You'll also need 4 screws (92855A310) and rubber feet (9540K11) from McMaster-Carr. Having some extra M3 (2 mm) hex keys (5984A42 from McMaster) will be useful. Depending on the method of manufacturing, you may have to drill out the four screw holes in the bottom of the case. You can use a #37 drill bit, or even better, use a fluted tapping tool (M3 size, 26355A41 should work well - in a low speed electric drill) to prepare the holes.

If you've ordered the case in a color other than white, you'll need to paint the top surface so the glue isn't visible. We recommend Montana Gold spray paint in Shock White, but any bright white paint will do. Make sure to tape the edges so you don't get paint on the sides.
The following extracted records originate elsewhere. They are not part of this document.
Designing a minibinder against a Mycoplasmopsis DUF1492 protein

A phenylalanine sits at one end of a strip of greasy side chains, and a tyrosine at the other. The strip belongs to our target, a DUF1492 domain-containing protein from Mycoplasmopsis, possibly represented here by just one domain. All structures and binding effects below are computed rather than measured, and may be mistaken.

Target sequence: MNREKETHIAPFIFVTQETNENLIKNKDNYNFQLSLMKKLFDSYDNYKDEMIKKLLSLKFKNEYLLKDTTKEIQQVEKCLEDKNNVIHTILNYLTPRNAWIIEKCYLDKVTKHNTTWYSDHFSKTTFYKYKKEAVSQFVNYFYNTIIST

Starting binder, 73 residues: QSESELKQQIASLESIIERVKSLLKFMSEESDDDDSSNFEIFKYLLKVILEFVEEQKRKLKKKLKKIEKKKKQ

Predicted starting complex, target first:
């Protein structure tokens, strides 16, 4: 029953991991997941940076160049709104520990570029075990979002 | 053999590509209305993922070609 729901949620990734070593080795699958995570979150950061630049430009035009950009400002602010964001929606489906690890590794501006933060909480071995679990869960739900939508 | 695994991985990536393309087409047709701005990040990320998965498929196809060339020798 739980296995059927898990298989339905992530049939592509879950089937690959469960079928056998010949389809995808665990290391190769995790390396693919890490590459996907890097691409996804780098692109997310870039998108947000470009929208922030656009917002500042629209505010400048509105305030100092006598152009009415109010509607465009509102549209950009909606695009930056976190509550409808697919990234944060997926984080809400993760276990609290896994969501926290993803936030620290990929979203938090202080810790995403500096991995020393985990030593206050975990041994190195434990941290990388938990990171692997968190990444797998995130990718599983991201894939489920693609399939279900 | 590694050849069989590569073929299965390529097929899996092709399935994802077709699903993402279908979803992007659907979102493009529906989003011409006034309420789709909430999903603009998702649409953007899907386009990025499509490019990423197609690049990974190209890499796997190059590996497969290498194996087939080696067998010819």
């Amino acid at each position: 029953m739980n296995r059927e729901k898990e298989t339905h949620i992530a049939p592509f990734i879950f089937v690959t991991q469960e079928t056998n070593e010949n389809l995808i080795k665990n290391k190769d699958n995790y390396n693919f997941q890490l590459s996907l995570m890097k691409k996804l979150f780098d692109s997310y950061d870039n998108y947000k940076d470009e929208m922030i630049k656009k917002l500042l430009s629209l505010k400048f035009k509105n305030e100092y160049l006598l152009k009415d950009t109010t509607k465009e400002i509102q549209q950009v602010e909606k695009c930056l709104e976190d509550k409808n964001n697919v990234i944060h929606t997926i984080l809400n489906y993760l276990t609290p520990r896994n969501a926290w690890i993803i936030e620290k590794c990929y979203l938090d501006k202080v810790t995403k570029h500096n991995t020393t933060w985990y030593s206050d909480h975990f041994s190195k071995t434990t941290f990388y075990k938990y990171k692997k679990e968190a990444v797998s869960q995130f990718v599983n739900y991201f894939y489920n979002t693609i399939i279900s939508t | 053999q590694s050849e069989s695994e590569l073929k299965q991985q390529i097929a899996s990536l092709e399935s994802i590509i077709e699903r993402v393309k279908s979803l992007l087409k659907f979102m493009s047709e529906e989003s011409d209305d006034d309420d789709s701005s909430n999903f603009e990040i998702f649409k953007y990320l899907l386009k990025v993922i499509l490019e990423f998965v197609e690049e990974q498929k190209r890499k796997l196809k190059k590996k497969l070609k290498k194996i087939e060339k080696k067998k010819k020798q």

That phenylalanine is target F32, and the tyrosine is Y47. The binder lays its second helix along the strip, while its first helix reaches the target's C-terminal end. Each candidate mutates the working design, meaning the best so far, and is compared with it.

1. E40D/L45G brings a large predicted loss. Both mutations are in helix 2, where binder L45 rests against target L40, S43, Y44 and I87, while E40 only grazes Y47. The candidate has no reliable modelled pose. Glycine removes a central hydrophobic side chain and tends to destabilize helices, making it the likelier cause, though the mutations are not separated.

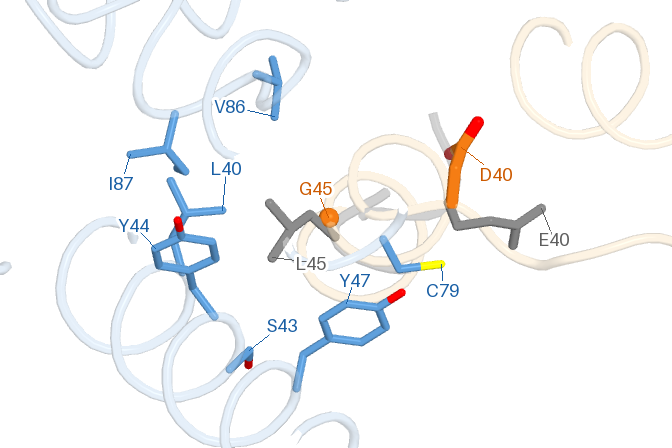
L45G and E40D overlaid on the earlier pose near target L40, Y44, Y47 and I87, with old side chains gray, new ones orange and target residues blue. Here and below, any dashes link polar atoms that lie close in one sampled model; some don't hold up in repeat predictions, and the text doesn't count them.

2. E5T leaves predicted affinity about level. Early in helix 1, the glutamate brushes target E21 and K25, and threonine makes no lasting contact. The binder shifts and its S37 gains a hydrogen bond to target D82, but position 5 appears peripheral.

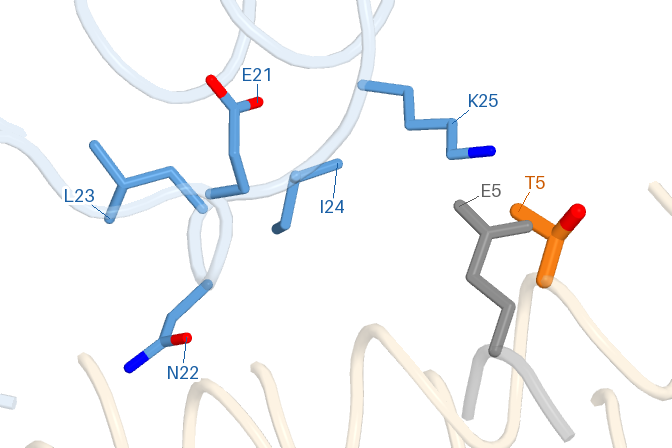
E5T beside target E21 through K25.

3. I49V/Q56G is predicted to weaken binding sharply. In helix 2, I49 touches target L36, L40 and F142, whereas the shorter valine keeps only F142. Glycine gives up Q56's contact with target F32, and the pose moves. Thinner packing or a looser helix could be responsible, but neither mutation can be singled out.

Painting the engraved logo on the acrylic top also looks really nice. We recommend a darker color such as black or blue, using either permanent marker, acrylic or spray paint. Paint the logo before you peel off the protective paper backing - this way there's no way to mess up the logo and you can even use spray paint.
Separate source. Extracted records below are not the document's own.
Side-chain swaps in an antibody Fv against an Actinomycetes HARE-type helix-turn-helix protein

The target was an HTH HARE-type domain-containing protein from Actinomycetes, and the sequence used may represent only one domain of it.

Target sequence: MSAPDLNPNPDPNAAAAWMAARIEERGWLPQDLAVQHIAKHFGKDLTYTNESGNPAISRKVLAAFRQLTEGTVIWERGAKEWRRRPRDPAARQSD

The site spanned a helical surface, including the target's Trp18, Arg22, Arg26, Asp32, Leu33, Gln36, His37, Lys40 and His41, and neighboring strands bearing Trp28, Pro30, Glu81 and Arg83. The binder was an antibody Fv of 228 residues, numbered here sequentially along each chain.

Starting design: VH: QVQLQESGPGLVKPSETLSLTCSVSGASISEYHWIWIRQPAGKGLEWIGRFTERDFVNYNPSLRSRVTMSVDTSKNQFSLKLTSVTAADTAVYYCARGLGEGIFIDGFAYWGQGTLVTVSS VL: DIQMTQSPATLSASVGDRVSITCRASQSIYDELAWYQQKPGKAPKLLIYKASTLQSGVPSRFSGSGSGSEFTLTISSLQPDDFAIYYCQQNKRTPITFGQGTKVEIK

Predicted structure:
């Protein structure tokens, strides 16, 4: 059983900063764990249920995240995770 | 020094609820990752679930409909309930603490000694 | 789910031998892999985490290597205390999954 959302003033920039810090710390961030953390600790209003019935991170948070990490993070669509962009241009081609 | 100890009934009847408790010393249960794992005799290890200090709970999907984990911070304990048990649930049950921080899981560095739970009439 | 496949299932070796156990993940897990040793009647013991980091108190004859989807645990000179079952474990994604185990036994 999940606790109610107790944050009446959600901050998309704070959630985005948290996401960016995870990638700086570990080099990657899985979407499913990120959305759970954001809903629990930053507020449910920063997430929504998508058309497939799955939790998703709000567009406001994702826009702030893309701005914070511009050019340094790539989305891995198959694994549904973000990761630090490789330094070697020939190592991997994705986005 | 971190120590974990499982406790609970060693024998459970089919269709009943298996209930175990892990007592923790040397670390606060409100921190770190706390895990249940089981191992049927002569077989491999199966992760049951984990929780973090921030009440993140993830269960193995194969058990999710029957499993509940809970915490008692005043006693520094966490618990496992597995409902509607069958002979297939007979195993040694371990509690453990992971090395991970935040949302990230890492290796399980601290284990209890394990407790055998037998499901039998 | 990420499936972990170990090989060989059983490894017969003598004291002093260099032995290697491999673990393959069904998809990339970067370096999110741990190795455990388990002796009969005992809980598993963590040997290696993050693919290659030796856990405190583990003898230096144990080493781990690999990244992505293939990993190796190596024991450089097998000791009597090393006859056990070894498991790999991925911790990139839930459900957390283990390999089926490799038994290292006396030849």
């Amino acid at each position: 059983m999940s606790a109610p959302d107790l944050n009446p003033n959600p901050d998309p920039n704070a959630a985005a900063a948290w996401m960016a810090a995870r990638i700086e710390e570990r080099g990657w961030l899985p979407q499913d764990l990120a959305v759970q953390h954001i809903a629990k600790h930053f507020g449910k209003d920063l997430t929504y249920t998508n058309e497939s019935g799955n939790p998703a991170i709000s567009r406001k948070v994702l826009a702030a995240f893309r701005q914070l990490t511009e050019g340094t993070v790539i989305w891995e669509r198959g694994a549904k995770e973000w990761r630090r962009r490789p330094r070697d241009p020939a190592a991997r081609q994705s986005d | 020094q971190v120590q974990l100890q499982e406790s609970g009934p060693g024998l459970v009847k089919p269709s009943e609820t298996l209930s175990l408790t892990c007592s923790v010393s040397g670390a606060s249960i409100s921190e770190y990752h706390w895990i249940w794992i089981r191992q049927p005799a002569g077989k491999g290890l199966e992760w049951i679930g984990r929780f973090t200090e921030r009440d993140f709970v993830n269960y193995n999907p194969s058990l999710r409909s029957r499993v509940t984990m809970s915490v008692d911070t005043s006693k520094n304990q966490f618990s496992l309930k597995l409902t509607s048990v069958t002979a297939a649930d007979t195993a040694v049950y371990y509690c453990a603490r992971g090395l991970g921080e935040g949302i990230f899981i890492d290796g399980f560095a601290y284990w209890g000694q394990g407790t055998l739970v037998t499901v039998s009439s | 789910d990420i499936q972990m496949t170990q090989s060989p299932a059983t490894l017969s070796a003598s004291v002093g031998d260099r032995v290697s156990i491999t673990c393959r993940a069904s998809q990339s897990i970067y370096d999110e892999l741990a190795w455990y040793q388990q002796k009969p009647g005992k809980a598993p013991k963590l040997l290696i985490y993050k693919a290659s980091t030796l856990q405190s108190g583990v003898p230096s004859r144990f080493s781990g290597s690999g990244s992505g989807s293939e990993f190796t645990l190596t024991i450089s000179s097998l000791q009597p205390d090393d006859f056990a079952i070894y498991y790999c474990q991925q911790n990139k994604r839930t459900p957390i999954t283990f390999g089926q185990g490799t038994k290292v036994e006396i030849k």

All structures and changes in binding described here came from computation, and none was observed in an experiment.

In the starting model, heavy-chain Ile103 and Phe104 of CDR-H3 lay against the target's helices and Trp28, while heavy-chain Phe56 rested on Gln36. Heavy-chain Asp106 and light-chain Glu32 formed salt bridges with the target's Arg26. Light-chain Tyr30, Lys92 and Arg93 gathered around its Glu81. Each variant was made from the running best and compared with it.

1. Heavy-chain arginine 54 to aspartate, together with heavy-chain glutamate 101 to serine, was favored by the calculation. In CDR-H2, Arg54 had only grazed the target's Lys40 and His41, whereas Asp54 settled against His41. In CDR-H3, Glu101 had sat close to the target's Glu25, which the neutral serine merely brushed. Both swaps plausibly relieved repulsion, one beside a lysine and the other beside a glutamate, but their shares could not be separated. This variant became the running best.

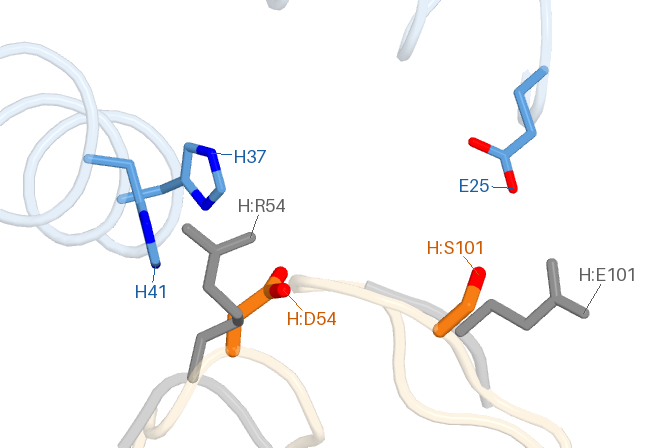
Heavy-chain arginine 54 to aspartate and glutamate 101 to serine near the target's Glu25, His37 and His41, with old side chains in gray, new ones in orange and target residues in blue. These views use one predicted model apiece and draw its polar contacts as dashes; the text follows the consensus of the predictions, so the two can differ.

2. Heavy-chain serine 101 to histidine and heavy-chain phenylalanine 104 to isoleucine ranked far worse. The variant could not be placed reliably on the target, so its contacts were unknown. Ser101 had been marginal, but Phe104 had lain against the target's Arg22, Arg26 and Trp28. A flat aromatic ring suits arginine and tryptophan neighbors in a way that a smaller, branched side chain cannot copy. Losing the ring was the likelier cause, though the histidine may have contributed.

If you're using cast urethane cases, lightly sand the four corners with fine sandpaper so the glue can adhere well.

After the paint has dried, place four drops of thick super glue near the corners of the case top surface, then put the acrylic in place. Make sure the edges of the acrylic are aligned with the case as precisely as possible.

Once the glue dries, you're ready to follow the instructions in the user guide!